> Work instructions: Without omission or alteration, write out all of the data.

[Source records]
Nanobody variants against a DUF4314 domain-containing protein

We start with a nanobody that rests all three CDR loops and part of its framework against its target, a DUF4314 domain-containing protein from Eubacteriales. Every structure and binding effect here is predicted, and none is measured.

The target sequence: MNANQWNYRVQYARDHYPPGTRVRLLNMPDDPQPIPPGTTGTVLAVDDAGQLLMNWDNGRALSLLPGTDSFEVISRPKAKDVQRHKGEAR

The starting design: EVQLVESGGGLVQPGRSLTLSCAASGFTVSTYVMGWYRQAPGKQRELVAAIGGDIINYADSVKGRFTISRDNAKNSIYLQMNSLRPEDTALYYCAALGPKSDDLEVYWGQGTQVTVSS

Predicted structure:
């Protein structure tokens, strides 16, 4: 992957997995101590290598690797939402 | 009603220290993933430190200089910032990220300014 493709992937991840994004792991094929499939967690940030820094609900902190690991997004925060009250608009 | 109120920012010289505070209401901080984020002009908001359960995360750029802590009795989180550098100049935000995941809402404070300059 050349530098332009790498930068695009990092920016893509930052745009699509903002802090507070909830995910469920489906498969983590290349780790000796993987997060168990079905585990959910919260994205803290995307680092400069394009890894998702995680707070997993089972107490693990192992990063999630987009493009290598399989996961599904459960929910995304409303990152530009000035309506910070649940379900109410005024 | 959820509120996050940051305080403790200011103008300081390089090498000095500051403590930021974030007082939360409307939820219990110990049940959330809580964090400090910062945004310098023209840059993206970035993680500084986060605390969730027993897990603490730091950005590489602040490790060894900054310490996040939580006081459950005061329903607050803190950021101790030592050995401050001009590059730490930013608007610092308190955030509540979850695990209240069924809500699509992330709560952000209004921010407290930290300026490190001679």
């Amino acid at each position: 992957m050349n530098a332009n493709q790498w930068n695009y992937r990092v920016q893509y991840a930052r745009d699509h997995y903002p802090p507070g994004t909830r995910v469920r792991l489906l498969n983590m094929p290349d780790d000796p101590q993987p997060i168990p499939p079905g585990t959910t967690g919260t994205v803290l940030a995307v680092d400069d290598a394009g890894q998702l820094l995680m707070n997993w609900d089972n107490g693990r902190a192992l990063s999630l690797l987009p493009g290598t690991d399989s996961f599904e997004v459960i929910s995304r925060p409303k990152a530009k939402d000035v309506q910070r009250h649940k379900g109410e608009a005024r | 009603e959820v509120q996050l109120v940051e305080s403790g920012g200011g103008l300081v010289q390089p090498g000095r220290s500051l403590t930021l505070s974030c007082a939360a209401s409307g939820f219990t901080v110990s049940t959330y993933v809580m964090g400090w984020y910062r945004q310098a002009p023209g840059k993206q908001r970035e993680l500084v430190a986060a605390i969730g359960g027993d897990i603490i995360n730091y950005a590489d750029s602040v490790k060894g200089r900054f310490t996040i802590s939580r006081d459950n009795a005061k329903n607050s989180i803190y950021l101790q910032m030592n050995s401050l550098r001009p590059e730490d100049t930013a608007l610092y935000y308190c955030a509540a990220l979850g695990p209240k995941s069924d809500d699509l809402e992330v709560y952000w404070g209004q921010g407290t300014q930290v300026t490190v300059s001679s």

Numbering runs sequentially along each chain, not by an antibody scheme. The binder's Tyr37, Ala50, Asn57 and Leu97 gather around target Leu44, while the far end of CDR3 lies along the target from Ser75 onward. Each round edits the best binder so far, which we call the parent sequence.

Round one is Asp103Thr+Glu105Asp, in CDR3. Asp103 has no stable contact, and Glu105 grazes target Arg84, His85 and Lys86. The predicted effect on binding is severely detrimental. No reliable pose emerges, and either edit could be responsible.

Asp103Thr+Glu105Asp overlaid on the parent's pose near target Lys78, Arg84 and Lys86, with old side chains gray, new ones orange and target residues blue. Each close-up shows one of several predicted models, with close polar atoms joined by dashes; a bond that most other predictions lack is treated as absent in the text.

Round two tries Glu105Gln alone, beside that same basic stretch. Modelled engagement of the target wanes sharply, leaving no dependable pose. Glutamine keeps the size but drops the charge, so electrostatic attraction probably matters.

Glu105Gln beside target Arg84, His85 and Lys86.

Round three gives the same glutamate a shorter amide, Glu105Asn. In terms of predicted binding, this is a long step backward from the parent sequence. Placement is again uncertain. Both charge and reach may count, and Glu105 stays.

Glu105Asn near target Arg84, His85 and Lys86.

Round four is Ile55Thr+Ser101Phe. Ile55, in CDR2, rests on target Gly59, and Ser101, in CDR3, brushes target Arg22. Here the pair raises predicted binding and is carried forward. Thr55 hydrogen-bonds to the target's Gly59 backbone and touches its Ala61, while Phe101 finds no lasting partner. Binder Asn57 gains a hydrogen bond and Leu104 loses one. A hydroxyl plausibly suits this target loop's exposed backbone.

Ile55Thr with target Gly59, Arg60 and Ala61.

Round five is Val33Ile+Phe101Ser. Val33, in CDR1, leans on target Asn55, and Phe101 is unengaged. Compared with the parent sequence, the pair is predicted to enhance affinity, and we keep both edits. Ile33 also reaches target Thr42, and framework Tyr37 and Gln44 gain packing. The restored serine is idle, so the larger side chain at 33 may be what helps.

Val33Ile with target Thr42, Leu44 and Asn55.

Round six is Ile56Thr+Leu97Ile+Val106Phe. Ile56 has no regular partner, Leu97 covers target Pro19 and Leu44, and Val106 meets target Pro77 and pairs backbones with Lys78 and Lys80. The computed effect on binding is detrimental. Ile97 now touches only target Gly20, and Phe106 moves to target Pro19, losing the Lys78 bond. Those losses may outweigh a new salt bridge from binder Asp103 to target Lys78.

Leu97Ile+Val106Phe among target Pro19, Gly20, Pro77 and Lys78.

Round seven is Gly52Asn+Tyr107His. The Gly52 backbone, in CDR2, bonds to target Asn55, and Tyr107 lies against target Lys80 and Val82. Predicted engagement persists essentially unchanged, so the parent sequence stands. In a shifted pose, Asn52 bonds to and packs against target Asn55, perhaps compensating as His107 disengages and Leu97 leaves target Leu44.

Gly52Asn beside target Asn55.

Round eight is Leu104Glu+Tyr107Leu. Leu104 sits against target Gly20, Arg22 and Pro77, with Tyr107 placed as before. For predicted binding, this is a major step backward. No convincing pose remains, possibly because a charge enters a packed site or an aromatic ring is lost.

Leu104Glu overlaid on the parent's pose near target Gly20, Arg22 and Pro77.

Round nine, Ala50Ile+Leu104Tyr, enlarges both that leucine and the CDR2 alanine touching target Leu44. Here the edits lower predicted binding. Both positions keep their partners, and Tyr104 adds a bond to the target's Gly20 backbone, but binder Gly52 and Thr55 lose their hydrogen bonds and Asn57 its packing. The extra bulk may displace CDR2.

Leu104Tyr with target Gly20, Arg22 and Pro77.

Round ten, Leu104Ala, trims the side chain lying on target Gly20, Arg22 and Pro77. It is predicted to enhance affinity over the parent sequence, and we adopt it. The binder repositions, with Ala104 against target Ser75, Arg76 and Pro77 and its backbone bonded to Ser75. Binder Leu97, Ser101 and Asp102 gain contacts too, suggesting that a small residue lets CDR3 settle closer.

> Response:
Nanobody variants against a DUF4314 domain-containing protein

We start with a nanobody that rests all three CDR loops and part of its framework against its target, a DUF4314 domain-containing protein from Eubacteriales. Every structure and binding effect here is predicted, and none is measured.

The target sequence: MNANQWNYRVQYARDHYPPGTRVRLLNMPDDPQPIPPGTTGTVLAVDDAGQLLMNWDNGRALSLLPGTDSFEVISRPKAKDVQRHKGEAR

The starting design: EVQLVESGGGLVQPGRSLTLSCAASGFTVSTYVMGWYRQAPGKQRELVAAIGGDIINYADSVKGRFTISRDNAKNSIYLQMNSLRPEDTALYYCAALGPKSDDLEVYWGQGTQVTVSS

Predicted structure:
């Protein structure tokens, strides 16, 4: 992957997995101590290598690797939402 | 009603220290993933430190200089910032990220300014 493709992937991840994004792991094929499939967690940030820094609900902190690991997004925060009250608009 | 109120920012010289505070209401901080984020002009908001359960995360750029802590009795989180550098100049935000995941809402404070300059 050349530098332009790498930068695009990092920016893509930052745009699509903002802090507070909830995910469920489906498969983590290349780790000796993987997060168990079905585990959910919260994205803290995307680092400069394009890894998702995680707070997993089972107490693990192992990063999630987009493009290598399989996961599904459960929910995304409303990152530009000035309506910070649940379900109410005024 | 959820509120996050940051305080403790200011103008300081390089090498000095500051403590930021974030007082939360409307939820219990110990049940959330809580964090400090910062945004310098023209840059993206970035993680500084986060605390969730027993897990603490730091950005590489602040490790060894900054310490996040939580006081459950005061329903607050803190950021101790030592050995401050001009590059730490930013608007610092308190955030509540979850695990209240069924809500699509992330709560952000209004921010407290930290300026490190001679």
């Amino acid at each position: 992957m050349n530098a332009n493709q790498w930068n695009y992937r990092v920016q893509y991840a930052r745009d699509h997995y903002p802090p507070g994004t909830r995910v469920r792991l489906l498969n983590m094929p290349d780790d000796p101590q993987p997060i168990p499939p079905g585990t959910t967690g919260t994205v803290l940030a995307v680092d400069d290598a394009g890894q998702l820094l995680m707070n997993w609900d089972n107490g693990r902190a192992l990063s999630l690797l987009p493009g290598t690991d399989s996961f599904e997004v459960i929910s995304r925060p409303k990152a530009k939402d000035v309506q910070r009250h649940k379900g109410e608009a005024r | 009603e959820v509120q996050l109120v940051e305080s403790g920012g200011g103008l300081v010289q390089p090498g000095r220290s500051l403590t930021l505070s974030c007082a939360a209401s409307g939820f219990t901080v110990s049940t959330y993933v809580m964090g400090w984020y910062r945004q310098a002009p023209g840059k993206q908001r970035e993680l500084v430190a986060a605390i969730g359960g027993d897990i603490i995360n730091y950005a590489d750029s602040v490790k060894g200089r900054f310490t996040i802590s939580r006081d459950n009795a005061k329903n607050s989180i803190y950021l101790q910032m030592n050995s401050l550098r001009p590059e730490d100049t930013a608007l610092y935000y308190c955030a509540a990220l979850g695990p209240k995941s069924d809500d699509l809402e992330v709560y952000w404070g209004q921010g407290t300014q930290v300026t490190v300059s001679s």

Numbering runs sequentially along each chain, not by an antibody scheme. The binder's Tyr37, Ala50, Asn57 and Leu97 gather around target Leu44, while the far end of CDR3 lies along the target from Ser75 onward. Each round edits the best binder so far, which we call the parent sequence.

Round one is Asp103Thr+Glu105Asp, in CDR3. Asp103 has no stable contact, and Glu105 grazes target Arg84, His85 and Lys86. The predicted effect on binding is severely detrimental. No reliable pose emerges, and either edit could be responsible.

Asp103Thr+Glu105Asp overlaid on the parent's pose near target Lys78, Arg84 and Lys86, with old side chains gray, new ones orange and target residues blue. Each close-up shows one of several predicted models, with close polar atoms joined by dashes; a bond that most other predictions lack is treated as absent in the text.

Round two tries Glu105Gln alone, beside that same basic stretch. Modelled engagement of the target wanes sharply, leaving no dependable pose. Glutamine keeps the size but drops the charge, so electrostatic attraction probably matters.

Glu105Gln beside target Arg84, His85 and Lys86.

Round three gives the same glutamate a shorter amide, Glu105Asn. In terms of predicted binding, this is a long step backward from the parent sequence. Placement is again uncertain. Both charge and reach may count, and Glu105 stays.

Glu105Asn near target Arg84, His85 and Lys86.

Round four is Ile55Thr+Ser101Phe. Ile55, in CDR2, rests on target Gly59, and Ser101, in CDR3, brushes target Arg22. Here the pair raises predicted binding and is carried forward. Thr55 hydrogen-bonds to the target's Gly59 backbone and touches its Ala61, while Phe101 finds no lasting partner. Binder Asn57 gains a hydrogen bond and Leu104 loses one. A hydroxyl plausibly suits this target loop's exposed backbone.

Ile55Thr with target Gly59, Arg60 and Ala61.

Round five is Val33Ile+Phe101Ser. Val33, in CDR1, leans on target Asn55, and Phe101 is unengaged. Compared with the parent sequence, the pair is predicted to enhance affinity, and we keep both edits. Ile33 also reaches target Thr42, and framework Tyr37 and Gln44 gain packing. The restored serine is idle, so the larger side chain at 33 may be what helps.

Val33Ile with target Thr42, Leu44 and Asn55.

Round six is Ile56Thr+Leu97Ile+Val106Phe. Ile56 has no regular partner, Leu97 covers target Pro19 and Leu44, and Val106 meets target Pro77 and pairs backbones with Lys78 and Lys80. The computed effect on binding is detrimental. Ile97 now touches only target Gly20, and Phe106 moves to target Pro19, losing the Lys78 bond. Those losses may outweigh a new salt bridge from binder Asp103 to target Lys78.

Leu97Ile+Val106Phe among target Pro19, Gly20, Pro77 and Lys78.

Round seven is Gly52Asn+Tyr107His. The Gly52 backbone, in CDR2, bonds to target Asn55, and Tyr107 lies against target Lys80 and Val82. Predicted engagement persists essentially unchanged, so the parent sequence stands. In a shifted pose, Asn52 bonds to and packs against target Asn55, perhaps compensating as His107 disengages and Leu97 leaves target Leu44.

Gly52Asn beside target Asn55.

Round eight is Leu104Glu+Tyr107Leu. Leu104 sits against target Gly20, Arg22 and Pro77, with Tyr107 placed as before. For predicted binding, this is a major step backward. No convincing pose remains, possibly because a charge enters a packed site or an aromatic ring is lost.

Leu104Glu overlaid on the parent's pose near target Gly20, Arg22 and Pro77.

Round nine, Ala50Ile+Leu104Tyr, enlarges both that leucine and the CDR2 alanine touching target Leu44. Here the edits lower predicted binding. Both positions keep their partners, and Tyr104 adds a bond to the target's Gly20 backbone, but binder Gly52 and Thr55 lose their hydrogen bonds and Asn57 its packing. The extra bulk may displace CDR2.

Leu104Tyr with target Gly20, Arg22 and Pro77.

Round ten, Leu104Ala, trims the side chain lying on target Gly20, Arg22 and Pro77. It is predicted to enhance affinity over the parent sequence, and we adopt it. The binder repositions, with Ala104 against target Ser75, Arg76 and Pro77 and its backbone bonded to Ser75. Binder Leu97, Ser101 and Asp102 gain contacts too, suggesting that a small residue lets CDR3 settle closer.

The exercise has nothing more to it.